→ EXERCISE
Search the records for the string "interaction" and return each line that has it.

→ DATA SECTION
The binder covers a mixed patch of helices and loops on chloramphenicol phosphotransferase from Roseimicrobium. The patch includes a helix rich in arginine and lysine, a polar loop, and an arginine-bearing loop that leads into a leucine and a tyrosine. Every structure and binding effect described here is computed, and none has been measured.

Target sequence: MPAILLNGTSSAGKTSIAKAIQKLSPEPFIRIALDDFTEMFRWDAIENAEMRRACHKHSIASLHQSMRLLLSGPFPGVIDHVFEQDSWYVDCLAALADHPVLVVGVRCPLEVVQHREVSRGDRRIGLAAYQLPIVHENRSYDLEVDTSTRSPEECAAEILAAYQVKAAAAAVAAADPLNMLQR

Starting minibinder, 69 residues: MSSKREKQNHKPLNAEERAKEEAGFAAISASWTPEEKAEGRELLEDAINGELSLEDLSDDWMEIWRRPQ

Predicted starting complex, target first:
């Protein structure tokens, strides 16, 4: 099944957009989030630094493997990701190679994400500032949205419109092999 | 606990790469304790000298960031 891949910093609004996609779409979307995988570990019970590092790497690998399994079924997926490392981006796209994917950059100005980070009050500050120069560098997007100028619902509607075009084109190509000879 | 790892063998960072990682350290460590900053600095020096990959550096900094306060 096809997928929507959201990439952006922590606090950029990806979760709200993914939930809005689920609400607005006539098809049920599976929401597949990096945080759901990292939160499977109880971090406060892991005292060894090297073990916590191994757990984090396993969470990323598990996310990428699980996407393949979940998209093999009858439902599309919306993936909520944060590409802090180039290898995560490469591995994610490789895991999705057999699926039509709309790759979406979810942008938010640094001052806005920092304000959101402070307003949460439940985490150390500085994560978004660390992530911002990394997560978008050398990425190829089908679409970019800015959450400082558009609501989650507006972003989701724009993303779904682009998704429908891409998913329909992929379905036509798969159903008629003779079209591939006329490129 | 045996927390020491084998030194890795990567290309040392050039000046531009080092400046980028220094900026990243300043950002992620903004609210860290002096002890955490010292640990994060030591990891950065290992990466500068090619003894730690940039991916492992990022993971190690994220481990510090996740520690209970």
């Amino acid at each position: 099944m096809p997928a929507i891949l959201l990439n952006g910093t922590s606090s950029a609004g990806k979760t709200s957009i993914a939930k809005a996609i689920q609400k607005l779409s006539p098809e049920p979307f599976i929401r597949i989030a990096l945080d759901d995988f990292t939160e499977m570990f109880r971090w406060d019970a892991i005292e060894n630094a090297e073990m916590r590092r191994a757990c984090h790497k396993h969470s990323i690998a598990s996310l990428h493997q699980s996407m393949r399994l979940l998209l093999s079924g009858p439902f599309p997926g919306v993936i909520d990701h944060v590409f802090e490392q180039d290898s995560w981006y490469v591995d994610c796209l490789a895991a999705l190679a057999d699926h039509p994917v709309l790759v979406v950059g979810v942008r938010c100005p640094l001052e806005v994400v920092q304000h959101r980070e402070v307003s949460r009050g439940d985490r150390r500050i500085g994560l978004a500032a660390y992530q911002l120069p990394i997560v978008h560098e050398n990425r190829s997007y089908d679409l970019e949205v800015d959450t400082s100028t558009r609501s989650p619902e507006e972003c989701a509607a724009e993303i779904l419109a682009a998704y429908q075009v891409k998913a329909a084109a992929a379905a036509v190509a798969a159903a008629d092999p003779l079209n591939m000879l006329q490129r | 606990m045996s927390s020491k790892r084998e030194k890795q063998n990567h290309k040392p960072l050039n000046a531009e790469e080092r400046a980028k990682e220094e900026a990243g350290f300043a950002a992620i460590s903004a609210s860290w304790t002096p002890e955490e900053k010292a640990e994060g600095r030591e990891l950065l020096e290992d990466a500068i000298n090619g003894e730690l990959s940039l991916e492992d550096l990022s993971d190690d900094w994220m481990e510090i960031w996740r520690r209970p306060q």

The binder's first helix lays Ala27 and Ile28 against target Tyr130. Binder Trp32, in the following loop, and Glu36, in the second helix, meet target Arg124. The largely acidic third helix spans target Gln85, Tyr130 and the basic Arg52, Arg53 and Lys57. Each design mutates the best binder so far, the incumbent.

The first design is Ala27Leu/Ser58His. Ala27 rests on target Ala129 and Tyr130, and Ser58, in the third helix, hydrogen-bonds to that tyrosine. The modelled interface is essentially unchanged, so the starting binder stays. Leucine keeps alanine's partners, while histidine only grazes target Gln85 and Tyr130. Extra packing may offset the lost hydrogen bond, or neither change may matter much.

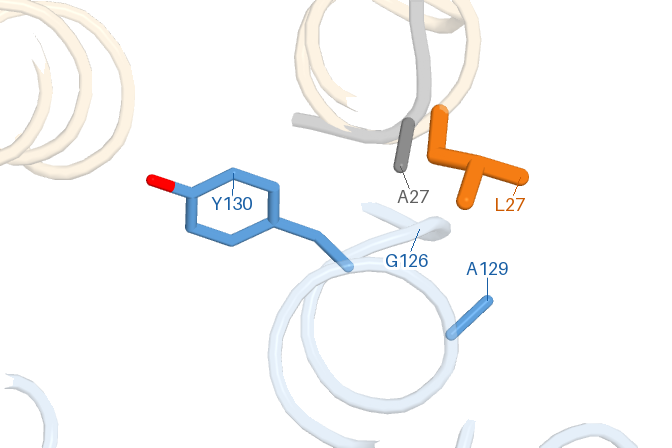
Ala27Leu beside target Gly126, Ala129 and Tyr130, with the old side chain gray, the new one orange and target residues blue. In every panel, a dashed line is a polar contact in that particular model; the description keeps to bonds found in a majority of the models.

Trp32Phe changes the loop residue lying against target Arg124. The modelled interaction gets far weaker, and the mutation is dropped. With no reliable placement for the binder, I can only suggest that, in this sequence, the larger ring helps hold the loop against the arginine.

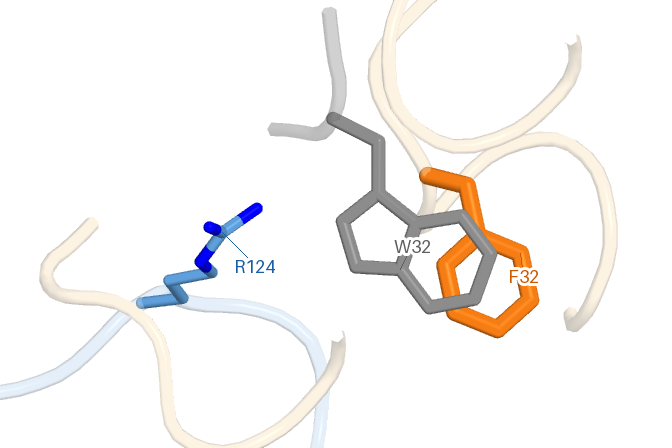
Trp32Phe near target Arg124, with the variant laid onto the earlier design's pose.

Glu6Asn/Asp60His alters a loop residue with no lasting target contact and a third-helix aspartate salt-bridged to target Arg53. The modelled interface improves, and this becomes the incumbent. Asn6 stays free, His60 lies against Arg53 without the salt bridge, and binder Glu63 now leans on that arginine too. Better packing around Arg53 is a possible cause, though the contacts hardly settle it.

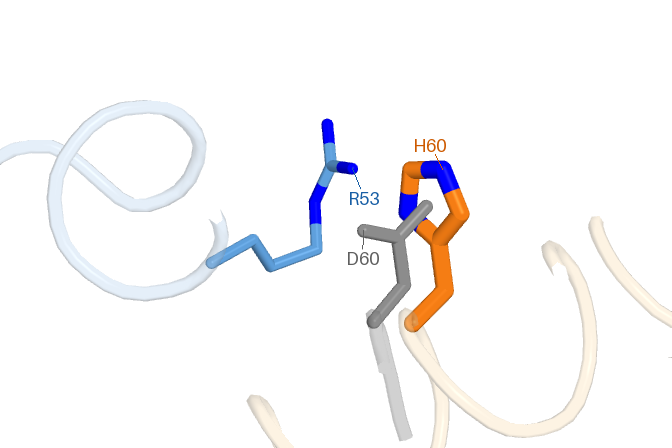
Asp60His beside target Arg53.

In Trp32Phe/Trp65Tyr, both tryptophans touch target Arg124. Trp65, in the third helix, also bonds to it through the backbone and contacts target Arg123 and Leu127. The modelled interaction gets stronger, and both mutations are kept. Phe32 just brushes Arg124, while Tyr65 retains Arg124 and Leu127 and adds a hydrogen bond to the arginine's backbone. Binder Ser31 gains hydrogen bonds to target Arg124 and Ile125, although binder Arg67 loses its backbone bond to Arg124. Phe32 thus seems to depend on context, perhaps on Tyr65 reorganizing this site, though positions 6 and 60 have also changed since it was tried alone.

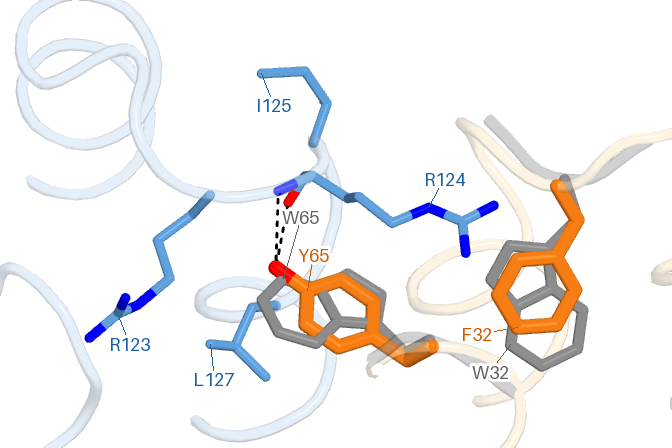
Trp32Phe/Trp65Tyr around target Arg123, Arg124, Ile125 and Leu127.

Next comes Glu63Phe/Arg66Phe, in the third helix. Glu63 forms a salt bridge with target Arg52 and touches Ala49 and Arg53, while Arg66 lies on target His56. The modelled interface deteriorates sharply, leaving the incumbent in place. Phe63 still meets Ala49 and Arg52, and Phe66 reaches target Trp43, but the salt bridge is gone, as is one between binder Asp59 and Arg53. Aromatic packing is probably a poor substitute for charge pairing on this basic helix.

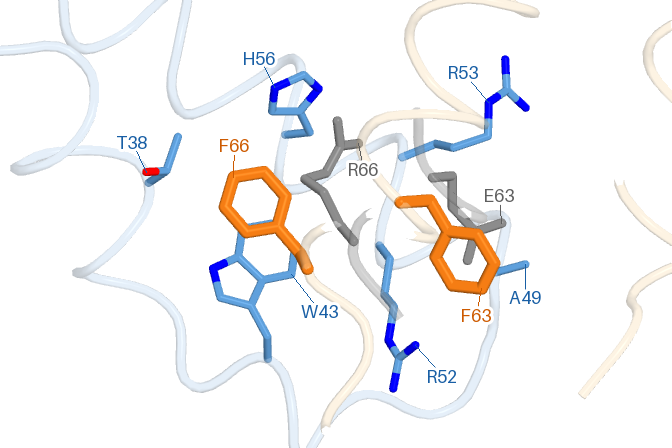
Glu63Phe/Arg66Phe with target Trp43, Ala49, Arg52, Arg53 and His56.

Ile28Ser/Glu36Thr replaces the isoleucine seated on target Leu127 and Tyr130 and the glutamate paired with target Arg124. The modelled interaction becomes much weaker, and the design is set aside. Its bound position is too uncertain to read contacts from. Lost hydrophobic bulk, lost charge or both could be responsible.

→ TASK OUTPUT
Trp32Phe changes the loop residue lying against target Arg124. The modelled interaction gets far weaker, and the mutation is dropped. With no reliable placement for the binder, I can only suggest that, in this sequence, the larger ring helps hold the loop against the arginine.
In Trp32Phe/Trp65Tyr, both tryptophans touch target Arg124. Trp65, in the third helix, also bonds to it through the backbone and contacts target Arg123 and Leu127. The modelled interaction gets stronger, and both mutations are kept. Phe32 just brushes Arg124, while Tyr65 retains Arg124 and Leu127 and adds a hydrogen bond to the arginine's backbone. Binder Ser31 gains hydrogen bonds to target Arg124 and Ile125, although binder Arg67 loses its backbone bond to Arg124. Phe32 thus seems to depend on context, perhaps on Tyr65 reorganizing this site, though positions 6 and 60 have also changed since it was tried alone.
Ile28Ser/Glu36Thr replaces the isoleucine seated on target Leu127 and Tyr130 and the glutamate paired with target Arg124. The modelled interaction becomes much weaker, and the design is set aside. Its bound position is too uncertain to read contacts from. Lost hydrophobic bulk, lost charge or both could be responsible.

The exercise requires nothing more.